Records from a dataset:
************

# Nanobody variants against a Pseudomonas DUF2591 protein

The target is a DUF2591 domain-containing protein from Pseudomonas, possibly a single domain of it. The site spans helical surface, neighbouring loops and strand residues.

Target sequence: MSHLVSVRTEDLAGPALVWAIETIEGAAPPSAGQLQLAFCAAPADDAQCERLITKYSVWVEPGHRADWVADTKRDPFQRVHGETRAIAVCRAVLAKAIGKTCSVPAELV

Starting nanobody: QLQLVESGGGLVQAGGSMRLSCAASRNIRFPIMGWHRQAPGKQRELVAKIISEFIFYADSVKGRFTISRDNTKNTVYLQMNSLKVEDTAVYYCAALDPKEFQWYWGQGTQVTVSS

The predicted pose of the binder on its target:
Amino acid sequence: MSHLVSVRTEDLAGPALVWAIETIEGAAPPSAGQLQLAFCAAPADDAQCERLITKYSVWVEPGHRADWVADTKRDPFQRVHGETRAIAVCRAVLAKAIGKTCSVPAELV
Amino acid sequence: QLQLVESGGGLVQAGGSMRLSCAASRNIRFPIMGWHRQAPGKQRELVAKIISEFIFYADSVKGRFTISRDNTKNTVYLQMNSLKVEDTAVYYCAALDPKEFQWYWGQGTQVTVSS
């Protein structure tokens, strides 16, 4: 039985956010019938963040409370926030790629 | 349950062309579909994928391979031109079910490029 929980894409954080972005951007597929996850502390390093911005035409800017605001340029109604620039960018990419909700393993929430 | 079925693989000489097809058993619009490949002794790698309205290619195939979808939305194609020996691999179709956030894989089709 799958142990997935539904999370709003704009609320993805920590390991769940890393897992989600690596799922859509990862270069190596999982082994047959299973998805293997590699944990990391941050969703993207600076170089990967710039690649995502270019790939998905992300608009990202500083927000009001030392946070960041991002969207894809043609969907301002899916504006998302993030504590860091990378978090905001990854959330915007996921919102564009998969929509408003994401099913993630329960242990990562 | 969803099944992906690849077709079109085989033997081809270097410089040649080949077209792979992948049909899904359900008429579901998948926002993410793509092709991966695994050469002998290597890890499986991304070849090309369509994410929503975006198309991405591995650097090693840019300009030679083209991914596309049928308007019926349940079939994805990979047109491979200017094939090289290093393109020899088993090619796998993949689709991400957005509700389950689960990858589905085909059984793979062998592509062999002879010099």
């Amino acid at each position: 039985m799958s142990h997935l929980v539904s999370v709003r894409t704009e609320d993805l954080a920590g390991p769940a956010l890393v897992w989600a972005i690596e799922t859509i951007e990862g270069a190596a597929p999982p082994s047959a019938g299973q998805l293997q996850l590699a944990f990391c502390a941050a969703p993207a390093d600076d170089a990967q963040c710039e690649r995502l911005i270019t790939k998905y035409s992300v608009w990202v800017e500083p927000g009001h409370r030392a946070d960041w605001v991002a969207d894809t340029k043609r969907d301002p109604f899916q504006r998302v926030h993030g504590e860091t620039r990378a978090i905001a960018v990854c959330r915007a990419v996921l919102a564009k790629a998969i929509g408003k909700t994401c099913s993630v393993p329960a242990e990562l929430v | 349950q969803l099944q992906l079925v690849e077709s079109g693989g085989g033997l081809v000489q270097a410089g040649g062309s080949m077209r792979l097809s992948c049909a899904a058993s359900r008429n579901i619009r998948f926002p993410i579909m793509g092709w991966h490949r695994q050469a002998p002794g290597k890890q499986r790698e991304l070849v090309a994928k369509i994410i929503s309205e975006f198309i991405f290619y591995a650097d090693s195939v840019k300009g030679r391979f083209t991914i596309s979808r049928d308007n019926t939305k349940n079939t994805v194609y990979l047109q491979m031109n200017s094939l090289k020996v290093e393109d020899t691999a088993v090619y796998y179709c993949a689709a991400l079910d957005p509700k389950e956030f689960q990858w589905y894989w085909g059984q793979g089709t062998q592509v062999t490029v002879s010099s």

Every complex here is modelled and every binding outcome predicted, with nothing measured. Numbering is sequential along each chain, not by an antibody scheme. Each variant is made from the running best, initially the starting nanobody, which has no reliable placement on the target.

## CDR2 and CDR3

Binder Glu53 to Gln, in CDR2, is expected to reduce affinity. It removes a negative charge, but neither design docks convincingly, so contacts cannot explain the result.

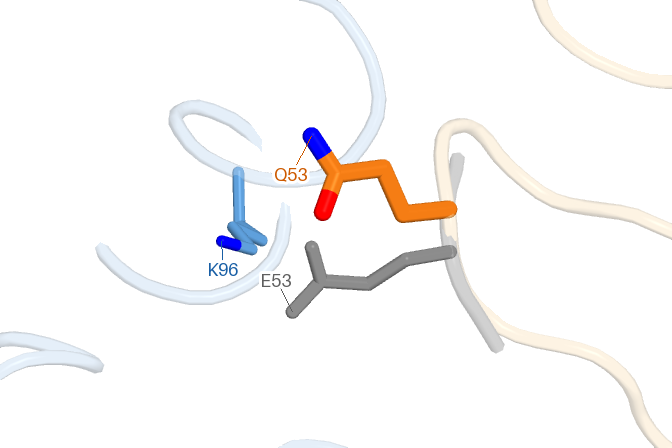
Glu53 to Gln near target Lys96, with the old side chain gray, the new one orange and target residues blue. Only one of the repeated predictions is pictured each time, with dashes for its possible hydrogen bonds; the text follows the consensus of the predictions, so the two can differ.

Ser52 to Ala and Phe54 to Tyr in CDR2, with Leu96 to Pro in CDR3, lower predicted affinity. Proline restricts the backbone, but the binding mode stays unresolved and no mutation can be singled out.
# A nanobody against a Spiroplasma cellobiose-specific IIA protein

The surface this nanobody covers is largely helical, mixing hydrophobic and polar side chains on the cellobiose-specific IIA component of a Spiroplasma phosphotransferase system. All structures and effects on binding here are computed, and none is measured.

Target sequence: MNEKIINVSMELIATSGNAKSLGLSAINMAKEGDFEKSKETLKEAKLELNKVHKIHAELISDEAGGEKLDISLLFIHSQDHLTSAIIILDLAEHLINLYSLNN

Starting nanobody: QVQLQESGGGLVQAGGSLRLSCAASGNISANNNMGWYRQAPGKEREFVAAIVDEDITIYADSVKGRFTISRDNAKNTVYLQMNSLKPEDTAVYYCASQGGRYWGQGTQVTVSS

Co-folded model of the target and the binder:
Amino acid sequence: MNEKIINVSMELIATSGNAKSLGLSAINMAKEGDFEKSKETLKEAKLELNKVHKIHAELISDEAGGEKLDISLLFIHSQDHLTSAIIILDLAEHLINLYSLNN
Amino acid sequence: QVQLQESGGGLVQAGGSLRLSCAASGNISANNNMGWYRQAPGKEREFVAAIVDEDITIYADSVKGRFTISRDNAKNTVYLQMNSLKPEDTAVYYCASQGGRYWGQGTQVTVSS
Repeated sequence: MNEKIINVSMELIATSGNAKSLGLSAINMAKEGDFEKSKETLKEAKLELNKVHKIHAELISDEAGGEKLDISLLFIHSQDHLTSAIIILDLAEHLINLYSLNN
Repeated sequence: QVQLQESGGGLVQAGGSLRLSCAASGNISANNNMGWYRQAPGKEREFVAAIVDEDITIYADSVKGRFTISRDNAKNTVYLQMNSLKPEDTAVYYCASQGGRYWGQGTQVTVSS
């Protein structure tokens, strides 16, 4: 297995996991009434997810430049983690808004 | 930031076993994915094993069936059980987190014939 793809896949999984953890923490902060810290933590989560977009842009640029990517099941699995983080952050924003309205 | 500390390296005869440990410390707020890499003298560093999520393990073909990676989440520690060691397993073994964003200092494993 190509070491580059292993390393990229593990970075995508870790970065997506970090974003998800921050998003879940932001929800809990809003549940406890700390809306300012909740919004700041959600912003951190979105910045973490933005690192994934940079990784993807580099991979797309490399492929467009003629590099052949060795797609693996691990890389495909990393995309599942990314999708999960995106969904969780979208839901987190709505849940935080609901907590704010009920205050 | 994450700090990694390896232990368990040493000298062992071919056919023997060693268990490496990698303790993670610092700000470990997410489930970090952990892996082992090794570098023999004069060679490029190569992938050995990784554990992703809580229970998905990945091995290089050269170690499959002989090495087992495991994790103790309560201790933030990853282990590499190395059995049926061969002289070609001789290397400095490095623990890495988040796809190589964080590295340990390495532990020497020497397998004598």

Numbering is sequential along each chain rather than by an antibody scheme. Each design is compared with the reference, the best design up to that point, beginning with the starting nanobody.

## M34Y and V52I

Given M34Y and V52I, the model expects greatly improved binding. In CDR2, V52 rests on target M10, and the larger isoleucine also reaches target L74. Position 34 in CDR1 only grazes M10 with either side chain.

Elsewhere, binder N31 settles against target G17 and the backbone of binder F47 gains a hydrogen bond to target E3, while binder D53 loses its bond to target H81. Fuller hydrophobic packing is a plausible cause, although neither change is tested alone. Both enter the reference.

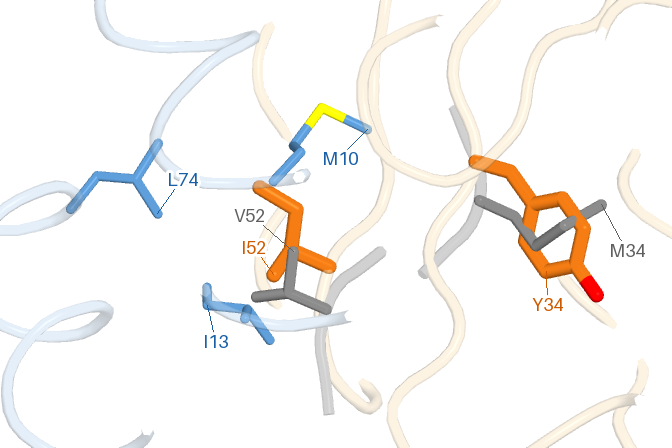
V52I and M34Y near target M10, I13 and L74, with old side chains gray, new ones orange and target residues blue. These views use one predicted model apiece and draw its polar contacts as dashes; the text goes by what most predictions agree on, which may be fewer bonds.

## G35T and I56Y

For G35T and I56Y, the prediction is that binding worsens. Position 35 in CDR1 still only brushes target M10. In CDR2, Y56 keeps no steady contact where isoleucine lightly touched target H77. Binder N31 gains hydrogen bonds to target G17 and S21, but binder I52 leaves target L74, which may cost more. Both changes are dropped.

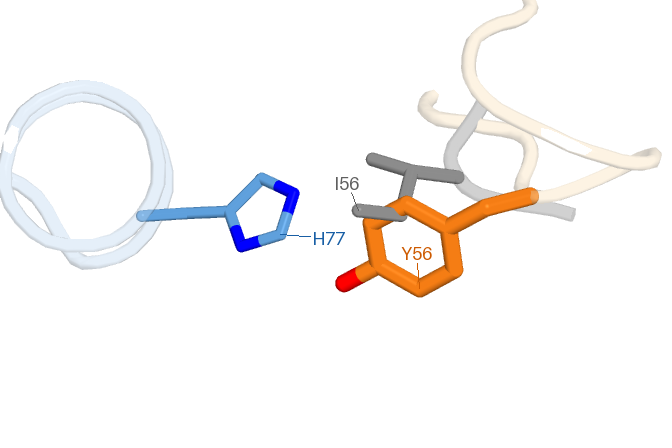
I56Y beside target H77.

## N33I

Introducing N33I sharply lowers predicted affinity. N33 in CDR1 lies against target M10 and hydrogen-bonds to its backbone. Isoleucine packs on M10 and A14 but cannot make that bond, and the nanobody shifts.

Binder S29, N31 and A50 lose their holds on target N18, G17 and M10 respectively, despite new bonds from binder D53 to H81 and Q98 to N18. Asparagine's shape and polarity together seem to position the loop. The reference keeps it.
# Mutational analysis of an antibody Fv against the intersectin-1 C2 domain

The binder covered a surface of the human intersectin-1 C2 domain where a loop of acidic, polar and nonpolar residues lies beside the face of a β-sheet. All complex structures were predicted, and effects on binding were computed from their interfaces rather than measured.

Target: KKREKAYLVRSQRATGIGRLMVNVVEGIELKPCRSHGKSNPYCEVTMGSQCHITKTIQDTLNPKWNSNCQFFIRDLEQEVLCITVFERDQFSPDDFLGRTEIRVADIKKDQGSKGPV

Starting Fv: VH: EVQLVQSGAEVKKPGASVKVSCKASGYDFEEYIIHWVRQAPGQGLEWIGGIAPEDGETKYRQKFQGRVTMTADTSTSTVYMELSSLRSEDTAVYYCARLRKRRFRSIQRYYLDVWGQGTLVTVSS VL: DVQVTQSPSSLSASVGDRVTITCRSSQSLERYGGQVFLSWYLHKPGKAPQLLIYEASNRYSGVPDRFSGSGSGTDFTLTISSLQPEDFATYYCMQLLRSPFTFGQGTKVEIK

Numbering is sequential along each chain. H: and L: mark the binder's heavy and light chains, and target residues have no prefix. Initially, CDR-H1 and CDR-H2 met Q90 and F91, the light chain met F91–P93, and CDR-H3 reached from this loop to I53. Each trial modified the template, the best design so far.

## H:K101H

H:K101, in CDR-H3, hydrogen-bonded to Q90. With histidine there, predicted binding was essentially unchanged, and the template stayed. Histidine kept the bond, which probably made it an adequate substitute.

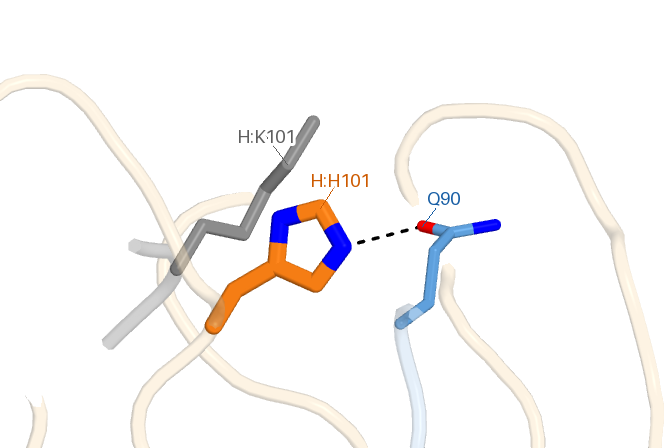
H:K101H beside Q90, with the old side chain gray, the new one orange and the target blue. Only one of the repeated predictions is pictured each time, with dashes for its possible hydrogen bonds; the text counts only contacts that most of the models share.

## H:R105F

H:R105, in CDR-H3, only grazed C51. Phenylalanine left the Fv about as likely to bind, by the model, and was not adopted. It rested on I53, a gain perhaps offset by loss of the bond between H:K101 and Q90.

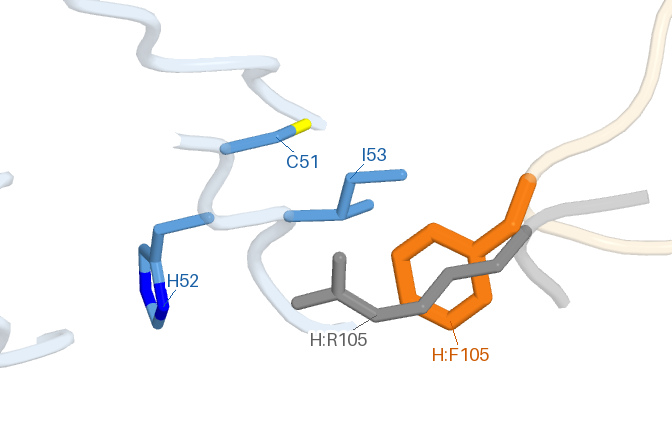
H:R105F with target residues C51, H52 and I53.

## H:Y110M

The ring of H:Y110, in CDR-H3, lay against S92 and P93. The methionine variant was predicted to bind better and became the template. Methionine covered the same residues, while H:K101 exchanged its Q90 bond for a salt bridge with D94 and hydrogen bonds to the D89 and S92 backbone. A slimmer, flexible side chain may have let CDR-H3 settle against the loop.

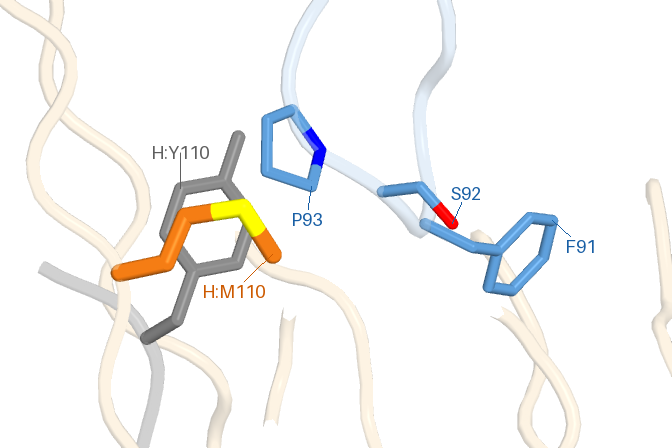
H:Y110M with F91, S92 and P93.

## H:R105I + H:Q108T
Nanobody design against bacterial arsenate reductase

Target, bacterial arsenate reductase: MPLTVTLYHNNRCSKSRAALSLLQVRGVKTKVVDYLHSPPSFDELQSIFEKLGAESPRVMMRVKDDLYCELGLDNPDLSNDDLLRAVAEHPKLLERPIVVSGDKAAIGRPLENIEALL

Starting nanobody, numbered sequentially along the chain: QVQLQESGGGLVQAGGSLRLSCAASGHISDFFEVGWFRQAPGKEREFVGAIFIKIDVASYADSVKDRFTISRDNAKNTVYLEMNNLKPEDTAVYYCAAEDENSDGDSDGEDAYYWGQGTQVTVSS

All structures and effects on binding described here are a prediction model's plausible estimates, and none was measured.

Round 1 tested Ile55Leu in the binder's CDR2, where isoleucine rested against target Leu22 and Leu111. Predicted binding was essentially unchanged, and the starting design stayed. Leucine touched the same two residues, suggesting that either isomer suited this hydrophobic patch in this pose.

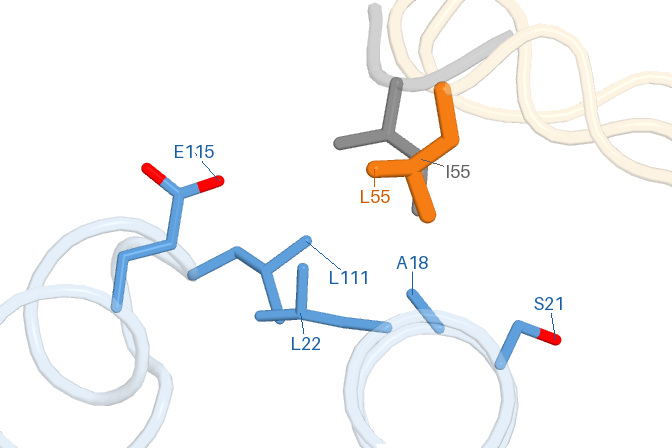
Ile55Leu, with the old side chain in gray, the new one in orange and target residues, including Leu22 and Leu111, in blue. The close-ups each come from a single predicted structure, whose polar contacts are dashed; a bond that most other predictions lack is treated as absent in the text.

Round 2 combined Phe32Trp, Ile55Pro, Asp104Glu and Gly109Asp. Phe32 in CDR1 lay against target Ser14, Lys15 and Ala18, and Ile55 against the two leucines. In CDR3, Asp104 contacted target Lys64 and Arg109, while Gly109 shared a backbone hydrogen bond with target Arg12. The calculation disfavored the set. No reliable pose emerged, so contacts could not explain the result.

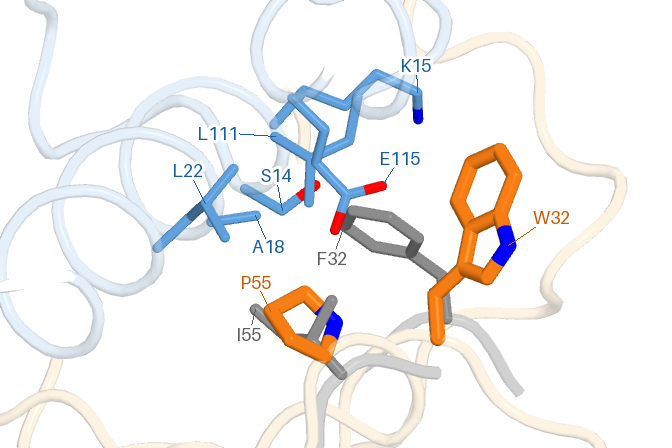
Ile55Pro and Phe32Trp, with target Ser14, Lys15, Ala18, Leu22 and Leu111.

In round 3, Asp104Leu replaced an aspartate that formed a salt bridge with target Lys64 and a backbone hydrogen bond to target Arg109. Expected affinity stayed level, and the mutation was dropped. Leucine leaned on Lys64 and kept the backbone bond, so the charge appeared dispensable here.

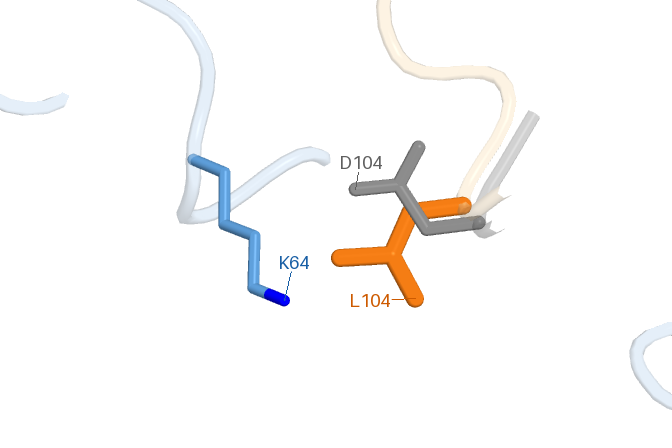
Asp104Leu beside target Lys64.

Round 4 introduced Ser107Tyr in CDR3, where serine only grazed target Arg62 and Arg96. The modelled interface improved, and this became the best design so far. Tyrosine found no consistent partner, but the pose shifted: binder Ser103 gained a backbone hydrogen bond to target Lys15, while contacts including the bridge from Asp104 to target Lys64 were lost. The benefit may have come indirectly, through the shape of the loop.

************

[Task to complete] Only the lines from the line with "Round 1 tested" through the end of the entries above, copied exactly and with both ends included, belong in the response; the pictures do not.

[Worked solution]
Round 1 tested Ile55Leu in the binder's CDR2, where isoleucine rested against target Leu22 and Leu111. Predicted binding was essentially unchanged, and the starting design stayed. Leucine touched the same two residues, suggesting that either isomer suited this hydrophobic patch in this pose.

Ile55Leu, with the old side chain in gray, the new one in orange and target residues, including Leu22 and Leu111, in blue. The close-ups each come from a single predicted structure, whose polar contacts are dashed; a bond that most other predictions lack is treated as absent in the text.

Round 2 combined Phe32Trp, Ile55Pro, Asp104Glu and Gly109Asp. Phe32 in CDR1 lay against target Ser14, Lys15 and Ala18, and Ile55 against the two leucines. In CDR3, Asp104 contacted target Lys64 and Arg109, while Gly109 shared a backbone hydrogen bond with target Arg12. The calculation disfavored the set. No reliable pose emerged, so contacts could not explain the result.

Ile55Pro and Phe32Trp, with target Ser14, Lys15, Ala18, Leu22 and Leu111.

In round 3, Asp104Leu replaced an aspartate that formed a salt bridge with target Lys64 and a backbone hydrogen bond to target Arg109. Expected affinity stayed level, and the mutation was dropped. Leucine leaned on Lys64 and kept the backbone bond, so the charge appeared dispensable here.

Asp104Leu beside target Lys64.

Round 4 introduced Ser107Tyr in CDR3, where serine only grazed target Arg62 and Arg96. The modelled interface improved, and this became the best design so far. Tyrosine found no consistent partner, but the pose shifted: binder Ser103 gained a backbone hydrogen bond to target Lys15, while contacts including the bridge from Asp104 to target Lys64 were lost. The benefit may have come indirectly, through the shape of the loop.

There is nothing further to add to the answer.